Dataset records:
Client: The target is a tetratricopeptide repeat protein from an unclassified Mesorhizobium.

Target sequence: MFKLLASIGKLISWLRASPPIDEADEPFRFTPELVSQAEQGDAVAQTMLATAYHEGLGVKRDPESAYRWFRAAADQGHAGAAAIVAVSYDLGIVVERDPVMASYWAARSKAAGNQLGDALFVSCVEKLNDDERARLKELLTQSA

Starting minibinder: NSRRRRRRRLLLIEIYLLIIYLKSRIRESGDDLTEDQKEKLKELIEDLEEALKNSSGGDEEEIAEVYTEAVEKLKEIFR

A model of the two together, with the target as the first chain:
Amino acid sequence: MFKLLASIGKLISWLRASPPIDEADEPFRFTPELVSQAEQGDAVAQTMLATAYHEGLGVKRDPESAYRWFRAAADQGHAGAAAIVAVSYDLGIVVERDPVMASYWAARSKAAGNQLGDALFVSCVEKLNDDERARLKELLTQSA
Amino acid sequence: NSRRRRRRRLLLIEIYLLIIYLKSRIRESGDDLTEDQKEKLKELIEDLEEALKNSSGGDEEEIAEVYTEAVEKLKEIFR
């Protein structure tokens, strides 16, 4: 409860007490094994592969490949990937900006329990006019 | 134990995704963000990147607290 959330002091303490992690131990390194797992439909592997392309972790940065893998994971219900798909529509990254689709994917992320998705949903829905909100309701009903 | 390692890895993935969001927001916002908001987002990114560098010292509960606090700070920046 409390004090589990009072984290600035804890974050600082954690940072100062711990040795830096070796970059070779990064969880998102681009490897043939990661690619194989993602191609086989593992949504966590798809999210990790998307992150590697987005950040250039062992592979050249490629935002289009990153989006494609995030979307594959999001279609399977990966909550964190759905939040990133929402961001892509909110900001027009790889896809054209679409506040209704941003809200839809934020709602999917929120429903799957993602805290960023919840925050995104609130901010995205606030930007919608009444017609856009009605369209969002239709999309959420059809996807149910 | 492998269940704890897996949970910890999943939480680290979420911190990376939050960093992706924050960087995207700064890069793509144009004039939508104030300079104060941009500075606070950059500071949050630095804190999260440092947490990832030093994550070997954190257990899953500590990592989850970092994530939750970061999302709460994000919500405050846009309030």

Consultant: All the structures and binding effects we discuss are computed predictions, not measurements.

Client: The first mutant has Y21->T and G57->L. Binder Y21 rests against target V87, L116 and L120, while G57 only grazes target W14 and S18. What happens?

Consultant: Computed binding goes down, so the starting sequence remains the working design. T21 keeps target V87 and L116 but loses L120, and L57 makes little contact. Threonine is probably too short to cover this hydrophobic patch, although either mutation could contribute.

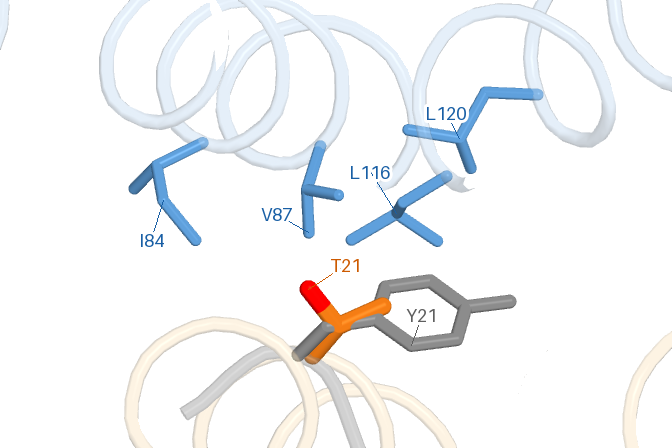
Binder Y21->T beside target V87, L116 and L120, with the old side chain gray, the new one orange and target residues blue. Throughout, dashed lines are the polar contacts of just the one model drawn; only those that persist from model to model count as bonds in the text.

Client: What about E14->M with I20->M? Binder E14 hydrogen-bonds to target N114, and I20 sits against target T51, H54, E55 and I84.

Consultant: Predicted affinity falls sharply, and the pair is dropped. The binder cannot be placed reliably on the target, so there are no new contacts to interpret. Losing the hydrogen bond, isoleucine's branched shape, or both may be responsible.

▸ Task details: Above are some records; copy exactly the lines from the one with "A model of the" through the one with "Consultant: Computed binding", both included, and no others.

▸ Answer to this task:
A model of the two together, with the target as the first chain:
Amino acid sequence: MFKLLASIGKLISWLRASPPIDEADEPFRFTPELVSQAEQGDAVAQTMLATAYHEGLGVKRDPESAYRWFRAAADQGHAGAAAIVAVSYDLGIVVERDPVMASYWAARSKAAGNQLGDALFVSCVEKLNDDERARLKELLTQSA
Amino acid sequence: NSRRRRRRRLLLIEIYLLIIYLKSRIRESGDDLTEDQKEKLKELIEDLEEALKNSSGGDEEEIAEVYTEAVEKLKEIFR
């Protein structure tokens, strides 16, 4: 409860007490094994592969490949990937900006329990006019 | 134990995704963000990147607290 959330002091303490992690131990390194797992439909592997392309972790940065893998994971219900798909529509990254689709994917992320998705949903829905909100309701009903 | 390692890895993935969001927001916002908001987002990114560098010292509960606090700070920046 409390004090589990009072984290600035804890974050600082954690940072100062711990040795830096070796970059070779990064969880998102681009490897043939990661690619194989993602191609086989593992949504966590798809999210990790998307992150590697987005950040250039062992592979050249490629935002289009990153989006494609995030979307594959999001279609399977990966909550964190759905939040990133929402961001892509909110900001027009790889896809054209679409506040209704941003809200839809934020709602999917929120429903799957993602805290960023919840925050995104609130901010995205606030930007919608009444017609856009009605369209969002239709999309959420059809996807149910 | 492998269940704890897996949970910890999943939480680290979420911190990376939050960093992706924050960087995207700064890069793509144009004039939508104030300079104060941009500075606070950059500071949050630095804190999260440092947490990832030093994550070997954190257990899953500590990592989850970092994530939750970061999302709460994000919500405050846009309030």

Consultant: All the structures and binding effects we discuss are computed predictions, not measurements.

Client: The first mutant has Y21->T and G57->L. Binder Y21 rests against target V87, L116 and L120, while G57 only grazes target W14 and S18. What happens?

Consultant: Computed binding goes down, so the starting sequence remains the working design. T21 keeps target V87 and L116 but loses L120, and L57 makes little contact. Threonine is probably too short to cover this hydrophobic patch, although either mutation could contribute.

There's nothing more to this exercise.